%0 Journal Article
%T Functionality of arbuscular mycorrhizal fungi varies across different growth stages of maize under drought conditions.
%A Abrar M
%A Zhu Y
%A Maqsood Ur Rehman M
%A Batool A
%A Duan HX
%A Ashraf U
%A Aqeel M
%A Gong XF
%A Peng YN
%A Khan W
%A Wang ZY
%A Xiong YC
%J Plant Physiol Biochem
%V 213
%N 0
%D 2024 Aug 13
%M 38879986
%F 5.437
%R 10.1016/j.plaphy.2024.108839
%X Physio-biochemical regulations governing crop growth period are pivotal for drought adaptation. Yet, the extent to which functionality of arbuscular mycorrhizal fungi (AM fungi) varies across different stages of maize growth under drought conditions remains uncertain.

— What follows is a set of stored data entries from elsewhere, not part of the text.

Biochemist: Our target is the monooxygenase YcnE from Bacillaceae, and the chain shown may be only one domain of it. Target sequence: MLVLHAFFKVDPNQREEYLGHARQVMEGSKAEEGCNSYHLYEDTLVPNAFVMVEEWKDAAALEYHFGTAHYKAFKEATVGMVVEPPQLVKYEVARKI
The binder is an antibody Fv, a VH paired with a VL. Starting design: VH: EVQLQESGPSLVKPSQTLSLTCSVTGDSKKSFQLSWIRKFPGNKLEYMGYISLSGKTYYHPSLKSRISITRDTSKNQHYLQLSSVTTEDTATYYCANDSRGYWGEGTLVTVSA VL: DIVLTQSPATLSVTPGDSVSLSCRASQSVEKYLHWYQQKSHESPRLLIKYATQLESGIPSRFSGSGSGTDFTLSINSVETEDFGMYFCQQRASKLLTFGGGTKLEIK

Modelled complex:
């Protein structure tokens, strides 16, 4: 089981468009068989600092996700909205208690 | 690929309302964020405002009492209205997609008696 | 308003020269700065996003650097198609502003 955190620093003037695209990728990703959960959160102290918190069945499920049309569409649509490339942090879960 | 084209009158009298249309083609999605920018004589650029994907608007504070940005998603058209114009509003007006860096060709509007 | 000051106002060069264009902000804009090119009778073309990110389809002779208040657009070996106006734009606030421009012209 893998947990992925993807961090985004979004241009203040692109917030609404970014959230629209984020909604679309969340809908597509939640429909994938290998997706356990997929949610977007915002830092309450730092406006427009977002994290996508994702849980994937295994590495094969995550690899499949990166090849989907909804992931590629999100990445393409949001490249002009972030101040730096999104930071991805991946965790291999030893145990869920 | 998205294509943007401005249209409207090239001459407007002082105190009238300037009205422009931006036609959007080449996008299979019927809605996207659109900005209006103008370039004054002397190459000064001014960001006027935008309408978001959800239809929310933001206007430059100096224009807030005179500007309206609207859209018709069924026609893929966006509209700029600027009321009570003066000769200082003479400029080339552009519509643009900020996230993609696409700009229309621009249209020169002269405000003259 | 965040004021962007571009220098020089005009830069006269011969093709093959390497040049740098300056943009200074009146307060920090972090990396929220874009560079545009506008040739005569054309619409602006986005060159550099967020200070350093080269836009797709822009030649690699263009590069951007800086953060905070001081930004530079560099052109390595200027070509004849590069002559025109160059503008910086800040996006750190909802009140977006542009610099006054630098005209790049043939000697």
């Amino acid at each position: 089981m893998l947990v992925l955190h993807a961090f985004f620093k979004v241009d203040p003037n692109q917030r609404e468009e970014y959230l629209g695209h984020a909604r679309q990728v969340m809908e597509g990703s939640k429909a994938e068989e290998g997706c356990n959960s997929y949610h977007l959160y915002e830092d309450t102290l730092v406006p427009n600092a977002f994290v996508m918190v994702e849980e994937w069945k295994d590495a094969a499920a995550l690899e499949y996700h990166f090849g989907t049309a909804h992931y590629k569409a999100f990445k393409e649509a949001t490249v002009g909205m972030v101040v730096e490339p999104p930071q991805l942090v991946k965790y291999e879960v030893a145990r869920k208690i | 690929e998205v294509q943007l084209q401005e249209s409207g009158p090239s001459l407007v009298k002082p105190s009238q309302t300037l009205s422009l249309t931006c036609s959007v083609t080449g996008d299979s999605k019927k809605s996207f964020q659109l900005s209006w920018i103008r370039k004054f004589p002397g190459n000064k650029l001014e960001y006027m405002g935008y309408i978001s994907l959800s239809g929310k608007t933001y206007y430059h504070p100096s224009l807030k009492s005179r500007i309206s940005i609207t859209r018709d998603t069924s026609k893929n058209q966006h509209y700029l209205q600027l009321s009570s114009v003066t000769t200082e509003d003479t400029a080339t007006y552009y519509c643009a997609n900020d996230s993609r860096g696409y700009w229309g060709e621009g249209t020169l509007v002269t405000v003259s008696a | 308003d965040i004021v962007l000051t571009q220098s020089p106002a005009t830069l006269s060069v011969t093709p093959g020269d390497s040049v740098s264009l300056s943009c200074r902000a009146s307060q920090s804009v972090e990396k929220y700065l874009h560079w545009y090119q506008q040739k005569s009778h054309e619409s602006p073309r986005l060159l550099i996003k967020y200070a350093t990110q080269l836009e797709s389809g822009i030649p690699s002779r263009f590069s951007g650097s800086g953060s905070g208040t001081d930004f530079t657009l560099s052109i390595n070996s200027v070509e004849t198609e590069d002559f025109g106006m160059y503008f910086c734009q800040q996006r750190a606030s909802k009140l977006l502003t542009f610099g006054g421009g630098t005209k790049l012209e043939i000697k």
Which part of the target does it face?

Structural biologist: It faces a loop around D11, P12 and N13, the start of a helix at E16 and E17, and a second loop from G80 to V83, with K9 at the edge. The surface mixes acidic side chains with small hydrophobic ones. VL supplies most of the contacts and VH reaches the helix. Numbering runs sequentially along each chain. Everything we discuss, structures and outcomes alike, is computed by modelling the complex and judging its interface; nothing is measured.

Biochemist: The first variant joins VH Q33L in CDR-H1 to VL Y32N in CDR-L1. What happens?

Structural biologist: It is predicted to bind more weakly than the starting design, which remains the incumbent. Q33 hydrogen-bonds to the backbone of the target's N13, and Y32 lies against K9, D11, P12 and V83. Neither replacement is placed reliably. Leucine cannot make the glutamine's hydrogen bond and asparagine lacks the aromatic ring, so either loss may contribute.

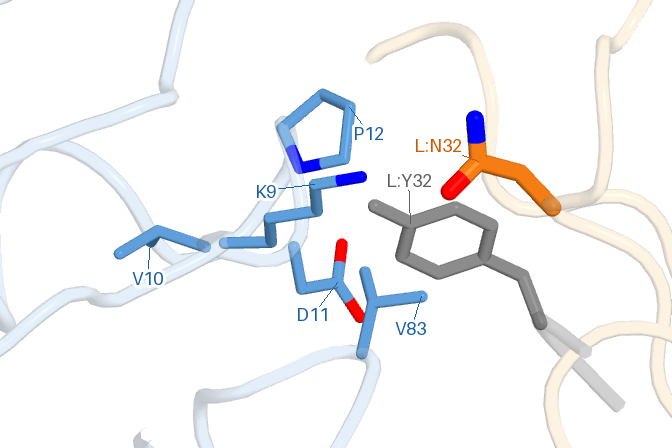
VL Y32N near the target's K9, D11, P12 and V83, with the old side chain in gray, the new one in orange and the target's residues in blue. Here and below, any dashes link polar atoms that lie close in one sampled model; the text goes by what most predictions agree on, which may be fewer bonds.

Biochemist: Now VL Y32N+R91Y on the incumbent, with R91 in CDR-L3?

Therefore, periodic functionality of two different AM fungi i.e., Rhizophagus irregularis SUN16 and Glomus monosporum WUM11 were assessed at jointing, silking, and pre-harvest stages of maize subjected to different soil moisture gradients i.e., well-watered (80% SMC (soil moisture contents)), moderate drought (60% SMC), and severe drought (40% SMC). The study found that AM fungi significantly (p < 0.05) affected various morpho-physiological and biochemical parameters at different growth stages of maize under drought. As the plants matured, AM fungi enhanced root colonization, glomalin contents, and microbial biomass, leading to increased nutrient uptake and antioxidant activity. This boosted AM fungal activity ultimately improved photosynthetic efficiency, evident in increased photosynthetic pigments and photosynthesis. Notably, R. irregularis and G. monosporum improved water use efficiency and mycorrhizal dependency at critical growth stages like silking and pre-harvest, indicating their potential for drought resilience to stabilize yield. The principal component analysis highlighted distinct plant responses to drought across growth stages and AM fungi, emphasizing the importance of early-stage sensitivity. These findings underscore the potential of incorporating AM fungi into agricultural management practices to enhance physiological and biochemical responses, ultimately improving drought tolerance and yield in dryland maize cultivation.